# Problem to work on
When you transcribe the lines below, keep every word the same and leave the pictures behind.

Extracted data entries:
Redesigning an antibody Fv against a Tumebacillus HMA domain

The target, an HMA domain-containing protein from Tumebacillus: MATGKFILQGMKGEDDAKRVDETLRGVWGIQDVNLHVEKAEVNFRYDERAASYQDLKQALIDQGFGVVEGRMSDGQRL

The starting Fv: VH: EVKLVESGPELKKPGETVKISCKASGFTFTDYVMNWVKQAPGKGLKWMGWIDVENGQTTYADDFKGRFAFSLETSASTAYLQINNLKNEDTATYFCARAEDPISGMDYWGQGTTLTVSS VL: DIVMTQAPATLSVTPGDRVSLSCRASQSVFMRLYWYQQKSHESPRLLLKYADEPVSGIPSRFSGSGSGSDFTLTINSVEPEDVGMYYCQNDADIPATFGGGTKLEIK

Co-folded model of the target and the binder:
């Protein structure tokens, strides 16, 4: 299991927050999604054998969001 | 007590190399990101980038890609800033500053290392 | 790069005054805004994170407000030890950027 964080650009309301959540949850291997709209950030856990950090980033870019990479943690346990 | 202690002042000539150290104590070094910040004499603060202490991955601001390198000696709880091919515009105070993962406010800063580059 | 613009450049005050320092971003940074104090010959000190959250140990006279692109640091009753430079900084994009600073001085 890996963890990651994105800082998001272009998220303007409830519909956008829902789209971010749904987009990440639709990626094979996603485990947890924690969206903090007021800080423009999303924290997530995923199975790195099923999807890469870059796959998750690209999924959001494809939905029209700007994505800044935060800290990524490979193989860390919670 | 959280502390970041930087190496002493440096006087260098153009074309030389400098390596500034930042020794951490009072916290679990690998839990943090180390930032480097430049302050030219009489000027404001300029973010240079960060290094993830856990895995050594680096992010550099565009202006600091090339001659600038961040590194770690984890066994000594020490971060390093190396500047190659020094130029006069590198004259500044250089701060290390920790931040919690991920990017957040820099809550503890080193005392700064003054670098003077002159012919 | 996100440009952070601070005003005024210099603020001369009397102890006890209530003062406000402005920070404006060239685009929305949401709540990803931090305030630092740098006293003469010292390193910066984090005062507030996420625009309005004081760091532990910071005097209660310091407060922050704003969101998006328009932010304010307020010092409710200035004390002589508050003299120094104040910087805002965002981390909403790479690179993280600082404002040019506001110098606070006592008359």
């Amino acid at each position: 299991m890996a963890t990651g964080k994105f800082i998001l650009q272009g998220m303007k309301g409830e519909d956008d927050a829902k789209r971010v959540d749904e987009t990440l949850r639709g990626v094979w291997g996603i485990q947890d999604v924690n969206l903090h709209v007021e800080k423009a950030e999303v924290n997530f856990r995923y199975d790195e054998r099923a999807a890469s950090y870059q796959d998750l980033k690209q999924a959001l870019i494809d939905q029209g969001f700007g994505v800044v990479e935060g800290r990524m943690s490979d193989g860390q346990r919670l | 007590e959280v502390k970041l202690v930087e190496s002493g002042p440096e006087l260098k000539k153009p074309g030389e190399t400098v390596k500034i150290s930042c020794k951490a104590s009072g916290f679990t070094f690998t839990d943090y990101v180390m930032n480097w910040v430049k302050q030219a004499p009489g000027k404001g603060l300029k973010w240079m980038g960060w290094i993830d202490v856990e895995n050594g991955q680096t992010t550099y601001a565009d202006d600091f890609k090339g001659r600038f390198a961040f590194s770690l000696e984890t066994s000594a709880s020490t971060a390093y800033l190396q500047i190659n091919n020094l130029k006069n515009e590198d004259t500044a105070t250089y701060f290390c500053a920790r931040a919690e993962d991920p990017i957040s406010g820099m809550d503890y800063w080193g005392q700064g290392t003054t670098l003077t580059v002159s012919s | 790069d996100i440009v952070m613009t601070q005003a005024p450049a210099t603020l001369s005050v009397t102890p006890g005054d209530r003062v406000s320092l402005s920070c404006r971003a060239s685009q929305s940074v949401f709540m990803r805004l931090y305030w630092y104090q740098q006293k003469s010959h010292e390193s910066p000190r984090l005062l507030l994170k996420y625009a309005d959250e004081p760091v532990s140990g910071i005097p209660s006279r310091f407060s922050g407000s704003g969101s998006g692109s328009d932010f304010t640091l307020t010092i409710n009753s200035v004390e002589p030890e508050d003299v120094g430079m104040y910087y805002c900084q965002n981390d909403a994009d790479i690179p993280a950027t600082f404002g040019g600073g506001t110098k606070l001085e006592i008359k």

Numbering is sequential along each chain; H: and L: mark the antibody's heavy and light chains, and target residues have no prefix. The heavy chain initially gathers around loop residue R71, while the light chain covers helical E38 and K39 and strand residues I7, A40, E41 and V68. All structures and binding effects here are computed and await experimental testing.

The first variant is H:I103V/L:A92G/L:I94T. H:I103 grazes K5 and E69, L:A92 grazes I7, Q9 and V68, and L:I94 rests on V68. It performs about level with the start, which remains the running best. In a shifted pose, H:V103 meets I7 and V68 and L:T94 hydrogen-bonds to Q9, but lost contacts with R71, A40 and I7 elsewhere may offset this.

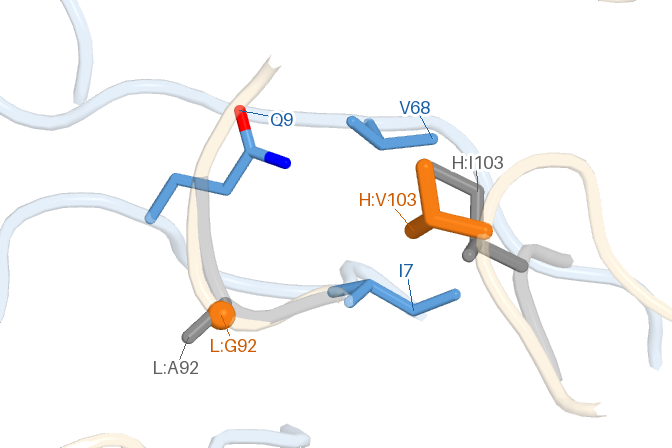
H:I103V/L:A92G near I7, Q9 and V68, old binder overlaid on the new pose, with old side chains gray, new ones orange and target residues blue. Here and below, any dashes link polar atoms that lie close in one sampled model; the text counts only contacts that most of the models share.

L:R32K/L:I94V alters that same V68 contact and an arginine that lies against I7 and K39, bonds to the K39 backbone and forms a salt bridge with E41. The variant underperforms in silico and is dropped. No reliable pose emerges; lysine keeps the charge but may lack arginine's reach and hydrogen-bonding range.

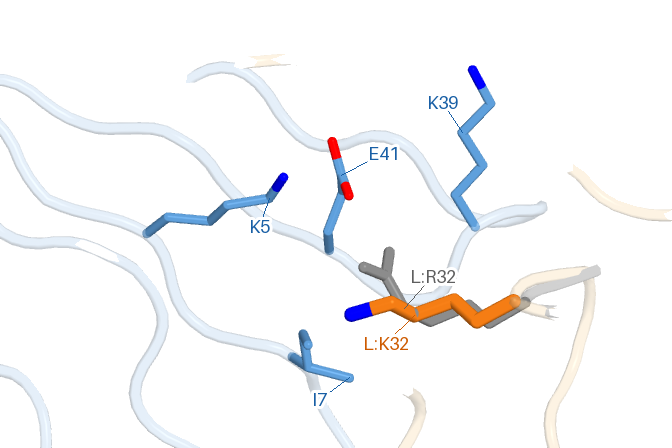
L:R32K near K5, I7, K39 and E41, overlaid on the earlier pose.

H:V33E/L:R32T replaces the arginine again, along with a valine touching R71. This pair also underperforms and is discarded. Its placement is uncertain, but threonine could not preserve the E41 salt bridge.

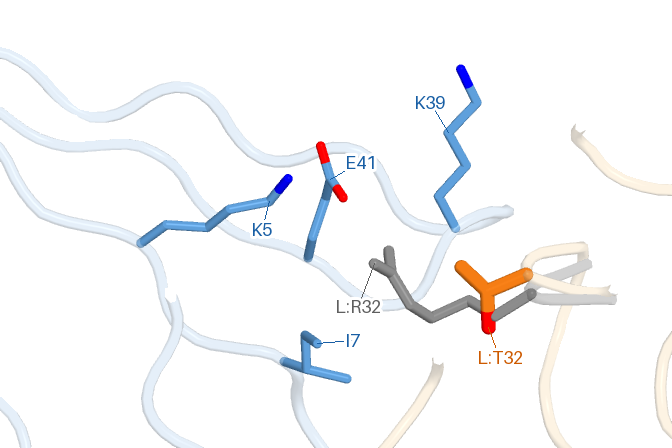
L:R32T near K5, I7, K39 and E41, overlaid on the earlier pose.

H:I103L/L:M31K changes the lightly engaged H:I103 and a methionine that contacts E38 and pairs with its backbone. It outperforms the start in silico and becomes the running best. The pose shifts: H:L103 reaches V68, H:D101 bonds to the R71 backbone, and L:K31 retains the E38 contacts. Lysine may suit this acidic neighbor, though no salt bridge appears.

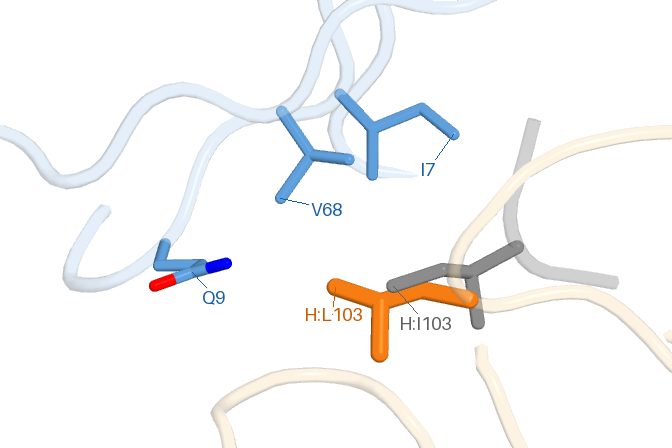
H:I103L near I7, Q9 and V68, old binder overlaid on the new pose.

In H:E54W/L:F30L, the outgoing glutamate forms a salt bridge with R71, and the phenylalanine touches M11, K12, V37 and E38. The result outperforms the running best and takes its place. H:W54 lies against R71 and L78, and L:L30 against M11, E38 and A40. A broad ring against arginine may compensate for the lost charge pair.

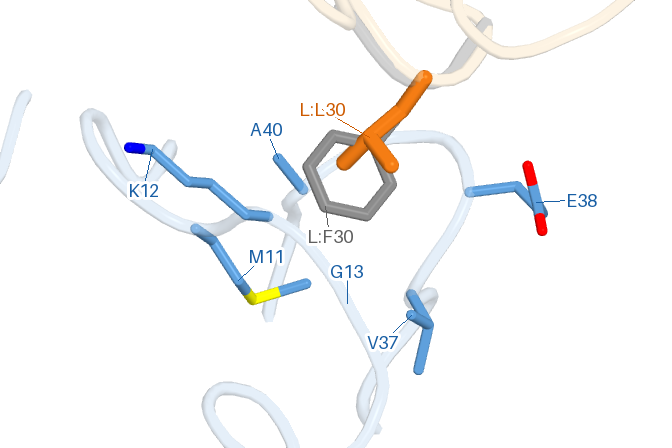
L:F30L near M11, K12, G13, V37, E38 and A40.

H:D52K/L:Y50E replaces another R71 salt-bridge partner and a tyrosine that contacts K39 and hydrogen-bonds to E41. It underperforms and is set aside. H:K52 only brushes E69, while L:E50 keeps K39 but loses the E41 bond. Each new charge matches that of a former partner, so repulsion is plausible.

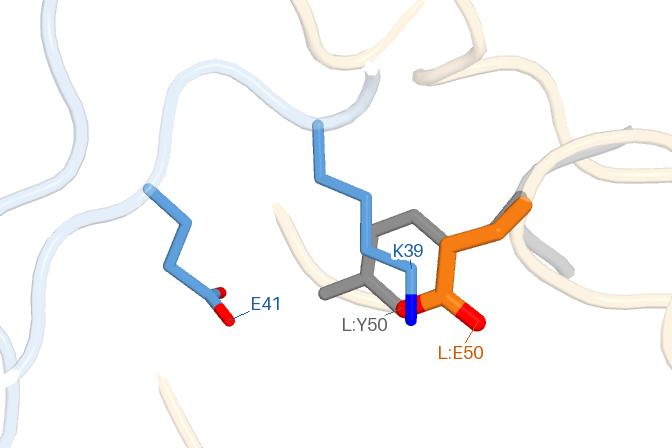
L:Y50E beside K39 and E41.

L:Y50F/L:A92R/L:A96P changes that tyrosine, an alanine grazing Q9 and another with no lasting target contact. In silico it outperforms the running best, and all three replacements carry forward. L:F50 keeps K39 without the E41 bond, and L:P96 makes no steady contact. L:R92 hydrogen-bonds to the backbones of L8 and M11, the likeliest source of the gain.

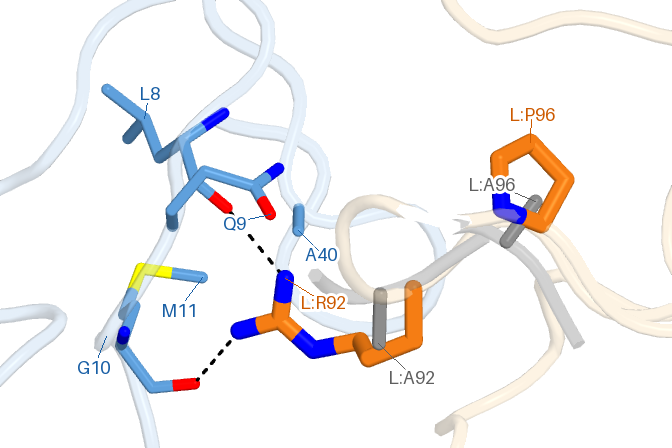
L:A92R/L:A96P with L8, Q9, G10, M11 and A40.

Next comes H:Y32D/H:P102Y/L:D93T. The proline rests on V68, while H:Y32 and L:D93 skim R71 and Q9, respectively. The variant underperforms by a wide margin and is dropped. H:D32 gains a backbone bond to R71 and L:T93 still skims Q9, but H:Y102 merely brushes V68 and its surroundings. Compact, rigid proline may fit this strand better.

# Result for this exercise
Redesigning an antibody Fv against a Tumebacillus HMA domain

The target, an HMA domain-containing protein from Tumebacillus: MATGKFILQGMKGEDDAKRVDETLRGVWGIQDVNLHVEKAEVNFRYDERAASYQDLKQALIDQGFGVVEGRMSDGQRL

The starting Fv: VH: EVKLVESGPELKKPGETVKISCKASGFTFTDYVMNWVKQAPGKGLKWMGWIDVENGQTTYADDFKGRFAFSLETSASTAYLQINNLKNEDTATYFCARAEDPISGMDYWGQGTTLTVSS VL: DIVMTQAPATLSVTPGDRVSLSCRASQSVFMRLYWYQQKSHESPRLLLKYADEPVSGIPSRFSGSGSGSDFTLTINSVEPEDVGMYYCQNDADIPATFGGGTKLEIK

Co-folded model of the target and the binder:
């Protein structure tokens, strides 16, 4: 299991927050999604054998969001 | 007590190399990101980038890609800033500053290392 | 790069005054805004994170407000030890950027 964080650009309301959540949850291997709209950030856990950090980033870019990479943690346990 | 202690002042000539150290104590070094910040004499603060202490991955601001390198000696709880091919515009105070993962406010800063580059 | 613009450049005050320092971003940074104090010959000190959250140990006279692109640091009753430079900084994009600073001085 890996963890990651994105800082998001272009998220303007409830519909956008829902789209971010749904987009990440639709990626094979996603485990947890924690969206903090007021800080423009999303924290997530995923199975790195099923999807890469870059796959998750690209999924959001494809939905029209700007994505800044935060800290990524490979193989860390919670 | 959280502390970041930087190496002493440096006087260098153009074309030389400098390596500034930042020794951490009072916290679990690998839990943090180390930032480097430049302050030219009489000027404001300029973010240079960060290094993830856990895995050594680096992010550099565009202006600091090339001659600038961040590194770690984890066994000594020490971060390093190396500047190659020094130029006069590198004259500044250089701060290390920790931040919690991920990017957040820099809550503890080193005392700064003054670098003077002159012919 | 996100440009952070601070005003005024210099603020001369009397102890006890209530003062406000402005920070404006060239685009929305949401709540990803931090305030630092740098006293003469010292390193910066984090005062507030996420625009309005004081760091532990910071005097209660310091407060922050704003969101998006328009932010304010307020010092409710200035004390002589508050003299120094104040910087805002965002981390909403790479690179993280600082404002040019506001110098606070006592008359």
């Amino acid at each position: 299991m890996a963890t990651g964080k994105f800082i998001l650009q272009g998220m303007k309301g409830e519909d956008d927050a829902k789209r971010v959540d749904e987009t990440l949850r639709g990626v094979w291997g996603i485990q947890d999604v924690n969206l903090h709209v007021e800080k423009a950030e999303v924290n997530f856990r995923y199975d790195e054998r099923a999807a890469s950090y870059q796959d998750l980033k690209q999924a959001l870019i494809d939905q029209g969001f700007g994505v800044v990479e935060g800290r990524m943690s490979d193989g860390q346990r919670l | 007590e959280v502390k970041l202690v930087e190496s002493g002042p440096e006087l260098k000539k153009p074309g030389e190399t400098v390596k500034i150290s930042c020794k951490a104590s009072g916290f679990t070094f690998t839990d943090y990101v180390m930032n480097w910040v430049k302050q030219a004499p009489g000027k404001g603060l300029k973010w240079m980038g960060w290094i993830d202490v856990e895995n050594g991955q680096t992010t550099y601001a565009d202006d600091f890609k090339g001659r600038f390198a961040f590194s770690l000696e984890t066994s000594a709880s020490t971060a390093y800033l190396q500047i190659n091919n020094l130029k006069n515009e590198d004259t500044a105070t250089y701060f290390c500053a920790r931040a919690e993962d991920p990017i957040s406010g820099m809550d503890y800063w080193g005392q700064g290392t003054t670098l003077t580059v002159s012919s | 790069d996100i440009v952070m613009t601070q005003a005024p450049a210099t603020l001369s005050v009397t102890p006890g005054d209530r003062v406000s320092l402005s920070c404006r971003a060239s685009q929305s940074v949401f709540m990803r805004l931090y305030w630092y104090q740098q006293k003469s010959h010292e390193s910066p000190r984090l005062l507030l994170k996420y625009a309005d959250e004081p760091v532990s140990g910071i005097p209660s006279r310091f407060s922050g407000s704003g969101s998006g692109s328009d932010f304010t640091l307020t010092i409710n009753s200035v004390e002589p030890e508050d003299v120094g430079m104040y910087y805002c900084q965002n981390d909403a994009d790479i690179p993280a950027t600082f404002g040019g600073g506001t110098k606070l001085e006592i008359k």

Numbering is sequential along each chain; H: and L: mark the antibody's heavy and light chains, and target residues have no prefix. The heavy chain initially gathers around loop residue R71, while the light chain covers helical E38 and K39 and strand residues I7, A40, E41 and V68. All structures and binding effects here are computed and await experimental testing.

The first variant is H:I103V/L:A92G/L:I94T. H:I103 grazes K5 and E69, L:A92 grazes I7, Q9 and V68, and L:I94 rests on V68. It performs about level with the start, which remains the running best. In a shifted pose, H:V103 meets I7 and V68 and L:T94 hydrogen-bonds to Q9, but lost contacts with R71, A40 and I7 elsewhere may offset this.

H:I103V/L:A92G near I7, Q9 and V68, old binder overlaid on the new pose, with old side chains gray, new ones orange and target residues blue. Here and below, any dashes link polar atoms that lie close in one sampled model; the text counts only contacts that most of the models share.

L:R32K/L:I94V alters that same V68 contact and an arginine that lies against I7 and K39, bonds to the K39 backbone and forms a salt bridge with E41. The variant underperforms in silico and is dropped. No reliable pose emerges; lysine keeps the charge but may lack arginine's reach and hydrogen-bonding range.

L:R32K near K5, I7, K39 and E41, overlaid on the earlier pose.

H:V33E/L:R32T replaces the arginine again, along with a valine touching R71. This pair also underperforms and is discarded. Its placement is uncertain, but threonine could not preserve the E41 salt bridge.

L:R32T near K5, I7, K39 and E41, overlaid on the earlier pose.

H:I103L/L:M31K changes the lightly engaged H:I103 and a methionine that contacts E38 and pairs with its backbone. It outperforms the start in silico and becomes the running best. The pose shifts: H:L103 reaches V68, H:D101 bonds to the R71 backbone, and L:K31 retains the E38 contacts. Lysine may suit this acidic neighbor, though no salt bridge appears.

H:I103L near I7, Q9 and V68, old binder overlaid on the new pose.

In H:E54W/L:F30L, the outgoing glutamate forms a salt bridge with R71, and the phenylalanine touches M11, K12, V37 and E38. The result outperforms the running best and takes its place. H:W54 lies against R71 and L78, and L:L30 against M11, E38 and A40. A broad ring against arginine may compensate for the lost charge pair.

L:F30L near M11, K12, G13, V37, E38 and A40.

H:D52K/L:Y50E replaces another R71 salt-bridge partner and a tyrosine that contacts K39 and hydrogen-bonds to E41. It underperforms and is set aside. H:K52 only brushes E69, while L:E50 keeps K39 but loses the E41 bond. Each new charge matches that of a former partner, so repulsion is plausible.

L:Y50E beside K39 and E41.

L:Y50F/L:A92R/L:A96P changes that tyrosine, an alanine grazing Q9 and another with no lasting target contact. In silico it outperforms the running best, and all three replacements carry forward. L:F50 keeps K39 without the E41 bond, and L:P96 makes no steady contact. L:R92 hydrogen-bonds to the backbones of L8 and M11, the likeliest source of the gain.

L:A92R/L:A96P with L8, Q9, G10, M11 and A40.

Next comes H:Y32D/H:P102Y/L:D93T. The proline rests on V68, while H:Y32 and L:D93 skim R71 and Q9, respectively. The variant underperforms by a wide margin and is dropped. H:D32 gains a backbone bond to R71 and L:T93 still skims Q9, but H:Y102 merely brushes V68 and its surroundings. Compact, rigid proline may fit this strand better.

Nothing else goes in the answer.